* **DIRECTIONS FOR THIS TASK**
Could you find each line of the data below that contains the word "with" and copy those lines?

*** Opening of SOURCE MATERIAL ***

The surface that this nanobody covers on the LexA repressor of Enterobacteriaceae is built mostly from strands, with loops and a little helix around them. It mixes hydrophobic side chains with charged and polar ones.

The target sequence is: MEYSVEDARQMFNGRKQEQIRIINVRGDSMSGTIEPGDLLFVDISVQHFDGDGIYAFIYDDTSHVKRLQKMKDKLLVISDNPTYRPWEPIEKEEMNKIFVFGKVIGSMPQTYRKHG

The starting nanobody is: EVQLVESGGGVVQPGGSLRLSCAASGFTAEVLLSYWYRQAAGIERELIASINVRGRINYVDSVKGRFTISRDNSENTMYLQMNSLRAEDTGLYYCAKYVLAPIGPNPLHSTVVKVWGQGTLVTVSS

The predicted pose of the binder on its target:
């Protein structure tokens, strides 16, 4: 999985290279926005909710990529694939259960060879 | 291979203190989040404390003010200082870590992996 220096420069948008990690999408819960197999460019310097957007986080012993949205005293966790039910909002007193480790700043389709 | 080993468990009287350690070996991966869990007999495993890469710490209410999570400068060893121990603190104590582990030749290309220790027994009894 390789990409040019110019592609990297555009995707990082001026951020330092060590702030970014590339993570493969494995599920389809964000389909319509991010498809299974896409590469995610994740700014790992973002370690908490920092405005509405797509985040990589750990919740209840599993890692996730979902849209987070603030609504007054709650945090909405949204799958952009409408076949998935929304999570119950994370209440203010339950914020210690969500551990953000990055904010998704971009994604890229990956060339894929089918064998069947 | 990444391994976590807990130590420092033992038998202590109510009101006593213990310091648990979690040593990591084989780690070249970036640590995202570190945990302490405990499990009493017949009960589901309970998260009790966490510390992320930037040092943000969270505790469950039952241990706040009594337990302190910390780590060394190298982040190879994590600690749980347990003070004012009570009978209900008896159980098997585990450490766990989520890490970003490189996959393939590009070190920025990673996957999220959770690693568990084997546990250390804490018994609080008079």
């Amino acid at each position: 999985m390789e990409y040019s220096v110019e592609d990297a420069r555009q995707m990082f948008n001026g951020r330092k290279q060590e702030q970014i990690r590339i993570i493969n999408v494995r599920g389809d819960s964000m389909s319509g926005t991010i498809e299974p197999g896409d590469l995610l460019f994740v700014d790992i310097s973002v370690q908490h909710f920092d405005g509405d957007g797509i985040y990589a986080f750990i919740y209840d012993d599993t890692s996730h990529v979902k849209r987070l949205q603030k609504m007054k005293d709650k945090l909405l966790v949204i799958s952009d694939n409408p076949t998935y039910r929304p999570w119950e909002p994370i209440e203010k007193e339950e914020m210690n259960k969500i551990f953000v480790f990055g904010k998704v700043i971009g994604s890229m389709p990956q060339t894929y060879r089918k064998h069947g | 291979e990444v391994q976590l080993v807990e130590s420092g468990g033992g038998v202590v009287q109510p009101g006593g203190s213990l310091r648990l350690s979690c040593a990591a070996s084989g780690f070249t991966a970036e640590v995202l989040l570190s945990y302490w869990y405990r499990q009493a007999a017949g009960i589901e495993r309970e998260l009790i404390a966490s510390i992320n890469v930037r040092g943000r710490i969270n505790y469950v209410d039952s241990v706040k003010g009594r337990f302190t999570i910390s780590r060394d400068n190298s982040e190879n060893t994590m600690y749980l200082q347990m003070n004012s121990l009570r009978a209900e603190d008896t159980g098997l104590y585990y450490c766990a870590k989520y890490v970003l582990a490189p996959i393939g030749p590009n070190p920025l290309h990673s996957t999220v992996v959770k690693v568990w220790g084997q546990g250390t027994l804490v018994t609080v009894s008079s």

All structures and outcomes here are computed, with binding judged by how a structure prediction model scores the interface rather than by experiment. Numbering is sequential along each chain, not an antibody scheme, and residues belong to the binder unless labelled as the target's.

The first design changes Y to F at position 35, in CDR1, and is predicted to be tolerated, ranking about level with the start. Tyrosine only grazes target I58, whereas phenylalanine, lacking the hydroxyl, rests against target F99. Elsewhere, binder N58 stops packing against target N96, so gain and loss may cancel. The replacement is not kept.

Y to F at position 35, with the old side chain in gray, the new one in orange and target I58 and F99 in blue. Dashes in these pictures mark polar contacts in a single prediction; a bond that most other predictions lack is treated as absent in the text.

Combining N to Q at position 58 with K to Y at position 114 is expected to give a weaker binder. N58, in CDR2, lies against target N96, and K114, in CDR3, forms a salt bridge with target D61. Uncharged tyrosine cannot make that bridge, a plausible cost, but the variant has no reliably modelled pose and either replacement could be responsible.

*** Close of SOURCE MATERIAL ***

* **OUTPUT FOR THIS TASK**
The surface that this nanobody covers on the LexA repressor of Enterobacteriaceae is built mostly from strands, with loops and a little helix around them. It mixes hydrophobic side chains with charged and polar ones.
All structures and outcomes here are computed, with binding judged by how a structure prediction model scores the interface rather than by experiment. Numbering is sequential along each chain, not an antibody scheme, and residues belong to the binder unless labelled as the target's.
The first design changes Y to F at position 35, in CDR1, and is predicted to be tolerated, ranking about level with the start. Tyrosine only grazes target I58, whereas phenylalanine, lacking the hydroxyl, rests against target F99. Elsewhere, binder N58 stops packing against target N96, so gain and loss may cancel. The replacement is not kept.
Y to F at position 35, with the old side chain in gray, the new one in orange and target I58 and F99 in blue. Dashes in these pictures mark polar contacts in a single prediction; a bond that most other predictions lack is treated as absent in the text.
Combining N to Q at position 58 with K to Y at position 114 is expected to give a weaker binder. N58, in CDR2, lies against target N96, and K114, in CDR3, forms a salt bridge with target D61. Uncharged tyrosine cannot make that bridge, a plausible cost, but the variant has no reliably modelled pose and either replacement could be responsible.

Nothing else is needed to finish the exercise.